Marilyn Josselyn’s MdDS Story

Marilyn and Roger Josselyn, Co-Founders of the MdDS Foundation

In 1998, Marilyn developed a poorly understood condition of imbalance after a Russian waterways cruise. She had to immediately quit her job due to what was diagnosed as Mal de Débarquement Syndrome or MdDS.

As a result of their experiences in learning about and adjusting to life with MdDS, Marilyn and Roger Josselyn began a crusade to increase awareness about this disorder. This crusade has grown into the current MdDS Balance Disorder Foundation. What started as a member base of a few dozen has grown into hundreds worldwide. Thus, there has been great progress finding those who suffer from MdDS, improving knowledge about MdDS, and providing two vibrant Support Groups for those affected by MdDS.

Roger was a retired business manager who picked up on the heels of Stanford PhD candidate, Evan Torrie, after MdDS caused Evan to abandon his pioneering website dedicated to the disorder. Marilyn and Roger met with Sue Barnes and decided to pursue internet (website) development. They initially shunned the complexities of forming an independent non-profit organization in favor of gaining immediate benefits under the umbrella of the National Heritage Foundation (NHF). These benefits included not only status as a tax exempt organization that functioned under the oversight of the NHF, but, also a website opportunity provided by the NHF. The latter established the first internet presence of the fledgling Foundation. However, because of changes in US tax laws regarding non-profit entities, it became necessary to transition into independent status.  Thus, by January of 2007, Roger was able to complete the complexities of filing the necessary paperwork to become an independent 501(c)(3), subject to the usual state and federal regulations.

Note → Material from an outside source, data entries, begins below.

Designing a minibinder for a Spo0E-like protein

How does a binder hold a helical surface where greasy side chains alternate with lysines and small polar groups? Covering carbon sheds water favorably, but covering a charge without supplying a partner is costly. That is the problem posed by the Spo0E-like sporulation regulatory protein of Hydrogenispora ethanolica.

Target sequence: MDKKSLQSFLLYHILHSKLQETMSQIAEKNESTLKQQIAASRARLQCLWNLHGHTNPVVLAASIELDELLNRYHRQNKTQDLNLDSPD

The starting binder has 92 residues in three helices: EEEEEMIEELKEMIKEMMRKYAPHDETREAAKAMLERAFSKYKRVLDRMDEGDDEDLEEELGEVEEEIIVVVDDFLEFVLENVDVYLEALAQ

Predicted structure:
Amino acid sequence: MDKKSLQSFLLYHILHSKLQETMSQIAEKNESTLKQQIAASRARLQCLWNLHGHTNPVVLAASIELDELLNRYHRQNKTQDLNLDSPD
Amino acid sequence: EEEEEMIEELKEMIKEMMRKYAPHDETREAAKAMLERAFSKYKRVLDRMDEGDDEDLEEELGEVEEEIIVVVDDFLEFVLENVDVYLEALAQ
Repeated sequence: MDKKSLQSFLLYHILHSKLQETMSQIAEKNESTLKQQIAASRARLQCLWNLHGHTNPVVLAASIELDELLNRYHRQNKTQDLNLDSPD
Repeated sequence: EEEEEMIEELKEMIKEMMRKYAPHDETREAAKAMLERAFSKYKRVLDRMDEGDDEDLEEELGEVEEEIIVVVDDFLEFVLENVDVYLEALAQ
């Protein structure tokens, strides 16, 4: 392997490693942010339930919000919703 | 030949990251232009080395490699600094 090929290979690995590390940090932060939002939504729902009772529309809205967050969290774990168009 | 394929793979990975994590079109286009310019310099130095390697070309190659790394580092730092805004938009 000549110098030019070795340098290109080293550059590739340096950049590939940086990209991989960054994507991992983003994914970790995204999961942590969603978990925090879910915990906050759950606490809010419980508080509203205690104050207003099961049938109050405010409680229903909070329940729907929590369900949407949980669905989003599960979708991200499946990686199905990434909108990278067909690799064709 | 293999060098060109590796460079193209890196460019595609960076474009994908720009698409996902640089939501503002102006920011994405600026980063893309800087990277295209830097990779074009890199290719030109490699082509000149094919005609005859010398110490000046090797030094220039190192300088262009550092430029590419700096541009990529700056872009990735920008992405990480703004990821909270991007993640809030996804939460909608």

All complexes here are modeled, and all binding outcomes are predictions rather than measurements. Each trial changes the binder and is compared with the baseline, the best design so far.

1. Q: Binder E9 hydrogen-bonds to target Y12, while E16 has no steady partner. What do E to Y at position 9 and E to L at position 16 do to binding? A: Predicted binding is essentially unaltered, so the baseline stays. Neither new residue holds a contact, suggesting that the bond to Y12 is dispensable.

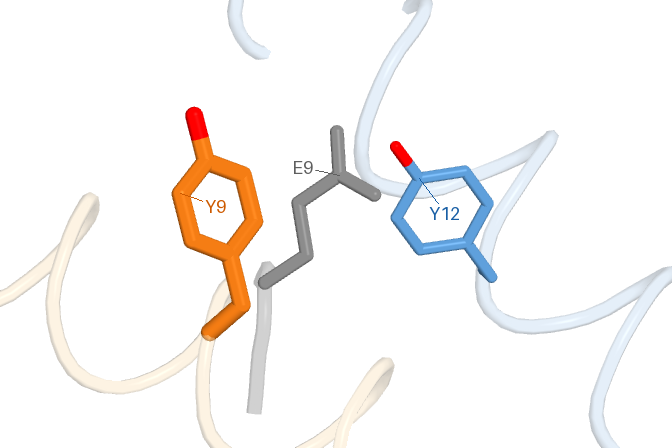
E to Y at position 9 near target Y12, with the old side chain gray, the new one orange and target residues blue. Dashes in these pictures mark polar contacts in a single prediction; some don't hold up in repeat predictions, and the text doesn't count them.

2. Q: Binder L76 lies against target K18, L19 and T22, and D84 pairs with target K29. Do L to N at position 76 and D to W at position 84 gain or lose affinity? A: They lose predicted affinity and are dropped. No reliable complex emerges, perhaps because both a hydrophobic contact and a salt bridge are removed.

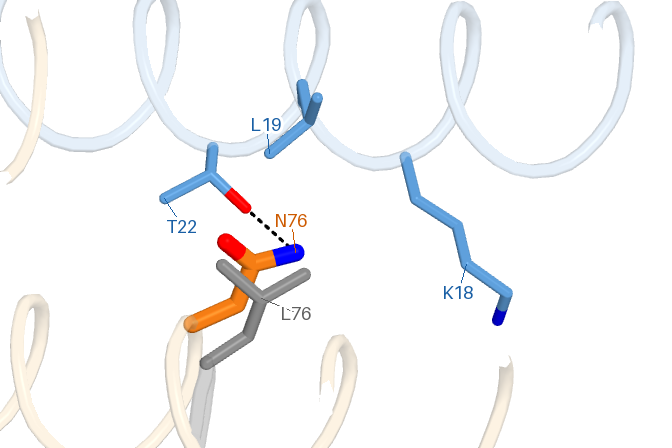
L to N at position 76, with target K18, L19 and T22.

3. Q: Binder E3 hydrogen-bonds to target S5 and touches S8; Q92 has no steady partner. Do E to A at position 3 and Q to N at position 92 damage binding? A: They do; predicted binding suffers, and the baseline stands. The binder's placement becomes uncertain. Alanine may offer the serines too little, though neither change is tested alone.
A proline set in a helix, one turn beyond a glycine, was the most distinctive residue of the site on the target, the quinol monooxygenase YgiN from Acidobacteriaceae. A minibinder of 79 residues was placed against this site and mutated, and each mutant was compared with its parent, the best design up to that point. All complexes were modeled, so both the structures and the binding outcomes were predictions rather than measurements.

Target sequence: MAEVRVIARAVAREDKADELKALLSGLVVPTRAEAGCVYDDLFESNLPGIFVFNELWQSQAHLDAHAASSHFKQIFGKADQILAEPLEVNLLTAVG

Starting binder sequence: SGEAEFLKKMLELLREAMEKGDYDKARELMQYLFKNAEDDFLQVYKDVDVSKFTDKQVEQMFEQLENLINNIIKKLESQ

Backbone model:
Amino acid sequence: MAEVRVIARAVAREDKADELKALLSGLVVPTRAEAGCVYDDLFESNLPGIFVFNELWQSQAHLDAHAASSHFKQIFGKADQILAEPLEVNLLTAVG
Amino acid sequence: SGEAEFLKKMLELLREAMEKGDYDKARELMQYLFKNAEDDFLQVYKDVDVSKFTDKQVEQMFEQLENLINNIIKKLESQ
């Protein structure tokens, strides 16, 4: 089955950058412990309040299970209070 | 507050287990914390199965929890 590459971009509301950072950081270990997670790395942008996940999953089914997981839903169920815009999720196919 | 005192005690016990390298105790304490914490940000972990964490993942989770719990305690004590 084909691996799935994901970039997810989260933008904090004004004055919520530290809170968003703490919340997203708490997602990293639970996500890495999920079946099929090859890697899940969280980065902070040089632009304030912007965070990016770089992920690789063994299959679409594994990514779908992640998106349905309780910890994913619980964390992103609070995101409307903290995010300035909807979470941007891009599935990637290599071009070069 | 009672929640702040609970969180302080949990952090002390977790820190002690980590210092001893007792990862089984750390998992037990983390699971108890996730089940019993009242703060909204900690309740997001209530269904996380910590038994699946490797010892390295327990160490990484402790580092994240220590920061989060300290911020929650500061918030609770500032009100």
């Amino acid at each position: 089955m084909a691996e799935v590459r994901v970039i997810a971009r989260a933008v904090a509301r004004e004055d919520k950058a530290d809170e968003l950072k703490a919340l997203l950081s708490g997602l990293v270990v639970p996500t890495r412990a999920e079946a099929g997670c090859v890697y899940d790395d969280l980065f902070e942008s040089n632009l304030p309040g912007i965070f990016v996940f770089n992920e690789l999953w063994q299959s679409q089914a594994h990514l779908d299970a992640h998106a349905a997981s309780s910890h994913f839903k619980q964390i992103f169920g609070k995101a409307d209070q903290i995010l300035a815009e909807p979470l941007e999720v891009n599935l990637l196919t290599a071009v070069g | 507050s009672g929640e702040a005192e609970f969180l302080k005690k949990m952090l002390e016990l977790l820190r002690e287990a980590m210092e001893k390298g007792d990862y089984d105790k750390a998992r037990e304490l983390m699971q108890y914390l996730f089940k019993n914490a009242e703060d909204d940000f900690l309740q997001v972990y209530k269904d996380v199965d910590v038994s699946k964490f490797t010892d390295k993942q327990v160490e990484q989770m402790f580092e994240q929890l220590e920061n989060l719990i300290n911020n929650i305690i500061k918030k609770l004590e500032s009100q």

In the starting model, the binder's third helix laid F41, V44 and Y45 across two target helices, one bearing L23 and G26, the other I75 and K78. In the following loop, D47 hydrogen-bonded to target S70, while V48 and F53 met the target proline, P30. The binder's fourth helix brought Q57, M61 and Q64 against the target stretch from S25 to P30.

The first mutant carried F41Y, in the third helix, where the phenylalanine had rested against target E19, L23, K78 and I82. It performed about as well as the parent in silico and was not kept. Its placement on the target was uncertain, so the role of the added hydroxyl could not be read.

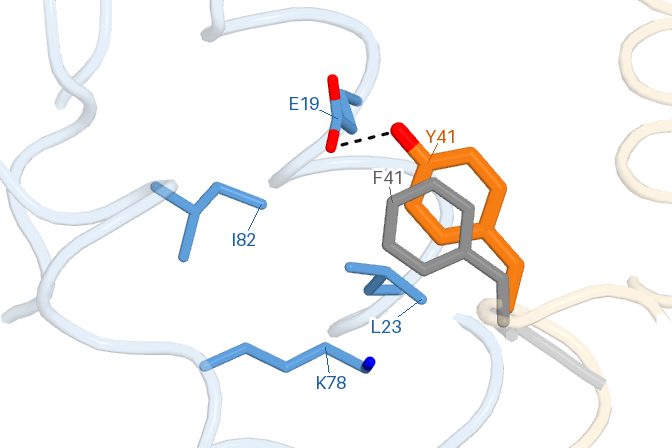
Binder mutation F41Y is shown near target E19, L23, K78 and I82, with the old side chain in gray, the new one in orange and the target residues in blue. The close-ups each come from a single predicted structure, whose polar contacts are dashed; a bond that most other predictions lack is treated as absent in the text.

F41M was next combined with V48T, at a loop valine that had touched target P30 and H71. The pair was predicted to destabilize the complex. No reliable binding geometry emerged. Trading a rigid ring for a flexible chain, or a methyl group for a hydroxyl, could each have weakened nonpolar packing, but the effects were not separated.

The initial goal of the Foundation was to harness research directed towards effective treatments and a cure for MdDS. However, the lack of specific tests to diagnose MdDS redirected Foundation efforts to solicit additional volunteers who were willing and able to “spread the word”. In 2003, the Foundation established an Internet-based MdDS Support Group for those suffering from MdDS, and their families, who needed to know what they suffered from. Expanded efforts were directed towards educating health care providers. Initial publicity was through local newspapers and an occasional reference in professional articles. The Foundation created and distributed an informative brochure. These early efforts were assisted by VEDA (Vestibular Disorder Association) and NORD (National Organization of Rare Diseases), the latter having listed the Foundation through the National Institutes of Health (NIH). The Foundation then gained the support of a five member Advisory Council of physicians and garnered international attention through the efforts of volunteers. Subsequently, the Foundation was fundamental in efforts to have MdDS listed as an index item under ICD-9-CM code 780.4, “Diagnosis, Dizziness & Giddiness Syndromes”. Since 2006, the Foundation has sponsored a newsletter that is routinely sent to a growing number of medical professionals; this effort has gained significant attention through the publication of survey findings from the 600+ members of the MdDS Support Group. Several members participated in tests with two forms of tactile brain retraining devices. And, a “severity scale” was published to aid in quantifying the extent to which members were impaired by the disorder. In 2007, national press and TV coverage of MdDS allowed large numbers of those suffering from misdiagnoses to identify their disorder and join the MdDS Support Group; the gratitude in “finding I am not crazy” was overwhelming.

Since 2006, the Foundation has directed attention to medical professionals through attendance at the annual conventions of selected medical specialties. In 2006 and 2007, the Foundation hosted a booth at the annual meeting of the  American Academy of Otolaryngology – Head and Neck Surgery Foundation (AAO-HNSF), also known as the OTO EXPO. In 2008, the Foundation was represented at the annual meeting of the American Academy of Neurology (AAN). While many professionals had diagnosed “a few” of their patients with MdDS, the predominant query was “how can I treat it?”.

At the end of 2007, Roger stepped down from his position as the leader of the Board of the MdDS Balance Disorder Foundation. Marilyn continues in her role as a member of the Board. The new Board includes more key players than before and offers great promise of the first real steps toward MdDS research. Although the Josselyns and Foundational efforts have made the medical profession more aware of this widely misdiagnosed disorder, much remains to be done so that someone can walk into her/his family doctor and be promptly diagnosed with MdDS.